---------- Dataset entries

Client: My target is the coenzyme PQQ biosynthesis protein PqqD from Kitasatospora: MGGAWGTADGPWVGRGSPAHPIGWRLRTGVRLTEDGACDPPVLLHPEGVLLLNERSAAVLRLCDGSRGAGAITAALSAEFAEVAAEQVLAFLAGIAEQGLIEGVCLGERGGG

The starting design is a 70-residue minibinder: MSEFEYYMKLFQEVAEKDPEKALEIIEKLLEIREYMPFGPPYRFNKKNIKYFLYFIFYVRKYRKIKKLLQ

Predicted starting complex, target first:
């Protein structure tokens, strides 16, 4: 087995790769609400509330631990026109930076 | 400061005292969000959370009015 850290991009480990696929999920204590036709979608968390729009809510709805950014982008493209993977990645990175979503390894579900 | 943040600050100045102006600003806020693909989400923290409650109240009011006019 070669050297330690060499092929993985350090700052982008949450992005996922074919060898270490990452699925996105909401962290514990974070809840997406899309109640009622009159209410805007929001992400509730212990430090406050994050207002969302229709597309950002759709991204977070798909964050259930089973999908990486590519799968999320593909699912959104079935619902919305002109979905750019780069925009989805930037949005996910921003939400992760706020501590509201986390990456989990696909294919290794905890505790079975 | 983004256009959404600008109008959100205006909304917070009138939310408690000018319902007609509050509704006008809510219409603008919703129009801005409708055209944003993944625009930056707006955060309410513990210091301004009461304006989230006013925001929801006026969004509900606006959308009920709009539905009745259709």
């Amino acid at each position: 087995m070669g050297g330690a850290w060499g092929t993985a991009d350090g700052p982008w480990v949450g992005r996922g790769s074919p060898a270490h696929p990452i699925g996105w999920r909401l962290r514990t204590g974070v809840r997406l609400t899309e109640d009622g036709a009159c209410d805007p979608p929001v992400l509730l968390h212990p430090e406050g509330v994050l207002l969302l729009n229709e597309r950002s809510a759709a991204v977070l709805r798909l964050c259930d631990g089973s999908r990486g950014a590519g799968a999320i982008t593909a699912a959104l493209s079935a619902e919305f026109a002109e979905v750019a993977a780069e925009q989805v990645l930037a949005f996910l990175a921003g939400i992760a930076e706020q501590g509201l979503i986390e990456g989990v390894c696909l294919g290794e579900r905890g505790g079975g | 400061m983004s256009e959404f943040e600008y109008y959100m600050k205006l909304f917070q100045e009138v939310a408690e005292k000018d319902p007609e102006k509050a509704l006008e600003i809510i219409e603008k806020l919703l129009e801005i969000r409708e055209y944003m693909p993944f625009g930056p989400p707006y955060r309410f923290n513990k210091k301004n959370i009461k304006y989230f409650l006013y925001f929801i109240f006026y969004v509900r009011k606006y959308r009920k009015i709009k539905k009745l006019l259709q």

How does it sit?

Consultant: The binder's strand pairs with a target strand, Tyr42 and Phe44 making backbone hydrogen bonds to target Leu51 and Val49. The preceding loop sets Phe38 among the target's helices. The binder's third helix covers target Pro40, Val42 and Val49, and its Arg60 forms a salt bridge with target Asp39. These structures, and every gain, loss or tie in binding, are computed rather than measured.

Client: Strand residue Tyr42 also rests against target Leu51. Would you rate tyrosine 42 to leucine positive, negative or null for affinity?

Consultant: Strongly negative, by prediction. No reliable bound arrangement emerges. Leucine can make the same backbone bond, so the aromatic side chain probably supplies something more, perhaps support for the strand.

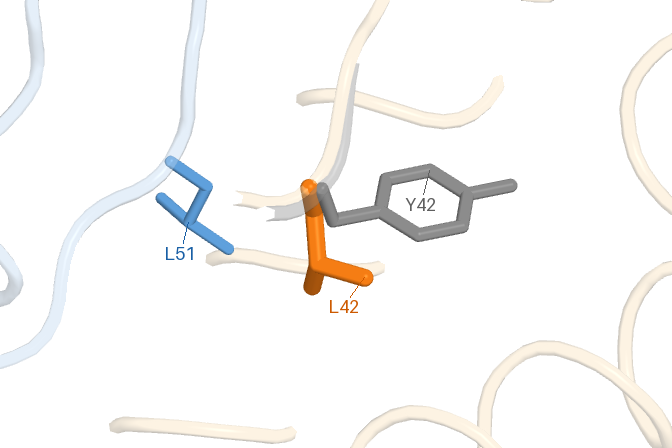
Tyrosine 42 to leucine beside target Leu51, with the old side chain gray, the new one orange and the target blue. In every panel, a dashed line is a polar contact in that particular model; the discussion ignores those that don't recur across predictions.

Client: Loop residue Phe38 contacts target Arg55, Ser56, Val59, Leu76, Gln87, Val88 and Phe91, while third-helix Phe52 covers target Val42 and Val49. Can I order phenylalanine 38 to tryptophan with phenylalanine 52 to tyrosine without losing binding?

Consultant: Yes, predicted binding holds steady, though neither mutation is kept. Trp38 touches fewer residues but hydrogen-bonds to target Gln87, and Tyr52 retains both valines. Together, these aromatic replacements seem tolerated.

--------------------

**Problem details**
When a line carries an image, skip the image and repeat everything else above exactly as written.

**Solution to this problem**
Client: My target is the coenzyme PQQ biosynthesis protein PqqD from Kitasatospora: MGGAWGTADGPWVGRGSPAHPIGWRLRTGVRLTEDGACDPPVLLHPEGVLLLNERSAAVLRLCDGSRGAGAITAALSAEFAEVAAEQVLAFLAGIAEQGLIEGVCLGERGGG

The starting design is a 70-residue minibinder: MSEFEYYMKLFQEVAEKDPEKALEIIEKLLEIREYMPFGPPYRFNKKNIKYFLYFIFYVRKYRKIKKLLQ

Predicted starting complex, target first:
């Protein structure tokens, strides 16, 4: 087995790769609400509330631990026109930076 | 400061005292969000959370009015 850290991009480990696929999920204590036709979608968390729009809510709805950014982008493209993977990645990175979503390894579900 | 943040600050100045102006600003806020693909989400923290409650109240009011006019 070669050297330690060499092929993985350090700052982008949450992005996922074919060898270490990452699925996105909401962290514990974070809840997406899309109640009622009159209410805007929001992400509730212990430090406050994050207002969302229709597309950002759709991204977070798909964050259930089973999908990486590519799968999320593909699912959104079935619902919305002109979905750019780069925009989805930037949005996910921003939400992760706020501590509201986390990456989990696909294919290794905890505790079975 | 983004256009959404600008109008959100205006909304917070009138939310408690000018319902007609509050509704006008809510219409603008919703129009801005409708055209944003993944625009930056707006955060309410513990210091301004009461304006989230006013925001929801006026969004509900606006959308009920709009539905009745259709």
């Amino acid at each position: 087995m070669g050297g330690a850290w060499g092929t993985a991009d350090g700052p982008w480990v949450g992005r996922g790769s074919p060898a270490h696929p990452i699925g996105w999920r909401l962290r514990t204590g974070v809840r997406l609400t899309e109640d009622g036709a009159c209410d805007p979608p929001v992400l509730l968390h212990p430090e406050g509330v994050l207002l969302l729009n229709e597309r950002s809510a759709a991204v977070l709805r798909l964050c259930d631990g089973s999908r990486g950014a590519g799968a999320i982008t593909a699912a959104l493209s079935a619902e919305f026109a002109e979905v750019a993977a780069e925009q989805v990645l930037a949005f996910l990175a921003g939400i992760a930076e706020q501590g509201l979503i986390e990456g989990v390894c696909l294919g290794e579900r905890g505790g079975g | 400061m983004s256009e959404f943040e600008y109008y959100m600050k205006l909304f917070q100045e009138v939310a408690e005292k000018d319902p007609e102006k509050a509704l006008e600003i809510i219409e603008k806020l919703l129009e801005i969000r409708e055209y944003m693909p993944f625009g930056p989400p707006y955060r309410f923290n513990k210091k301004n959370i009461k304006y989230f409650l006013y925001f929801i109240f006026y969004v509900r009011k606006y959308r009920k009015i709009k539905k009745l006019l259709q």

How does it sit?

Consultant: The binder's strand pairs with a target strand, Tyr42 and Phe44 making backbone hydrogen bonds to target Leu51 and Val49. The preceding loop sets Phe38 among the target's helices. The binder's third helix covers target Pro40, Val42 and Val49, and its Arg60 forms a salt bridge with target Asp39. These structures, and every gain, loss or tie in binding, are computed rather than measured.

Client: Strand residue Tyr42 also rests against target Leu51. Would you rate tyrosine 42 to leucine positive, negative or null for affinity?

Consultant: Strongly negative, by prediction. No reliable bound arrangement emerges. Leucine can make the same backbone bond, so the aromatic side chain probably supplies something more, perhaps support for the strand.

Tyrosine 42 to leucine beside target Leu51, with the old side chain gray, the new one orange and the target blue. In every panel, a dashed line is a polar contact in that particular model; the discussion ignores those that don't recur across predictions.

Client: Loop residue Phe38 contacts target Arg55, Ser56, Val59, Leu76, Gln87, Val88 and Phe91, while third-helix Phe52 covers target Val42 and Val49. Can I order phenylalanine 38 to tryptophan with phenylalanine 52 to tyrosine without losing binding?

Consultant: Yes, predicted binding holds steady, though neither mutation is kept. Trp38 touches fewer residues but hydrogen-bonds to target Gln87, and Tyr52 retains both valines. Together, these aromatic replacements seem tolerated.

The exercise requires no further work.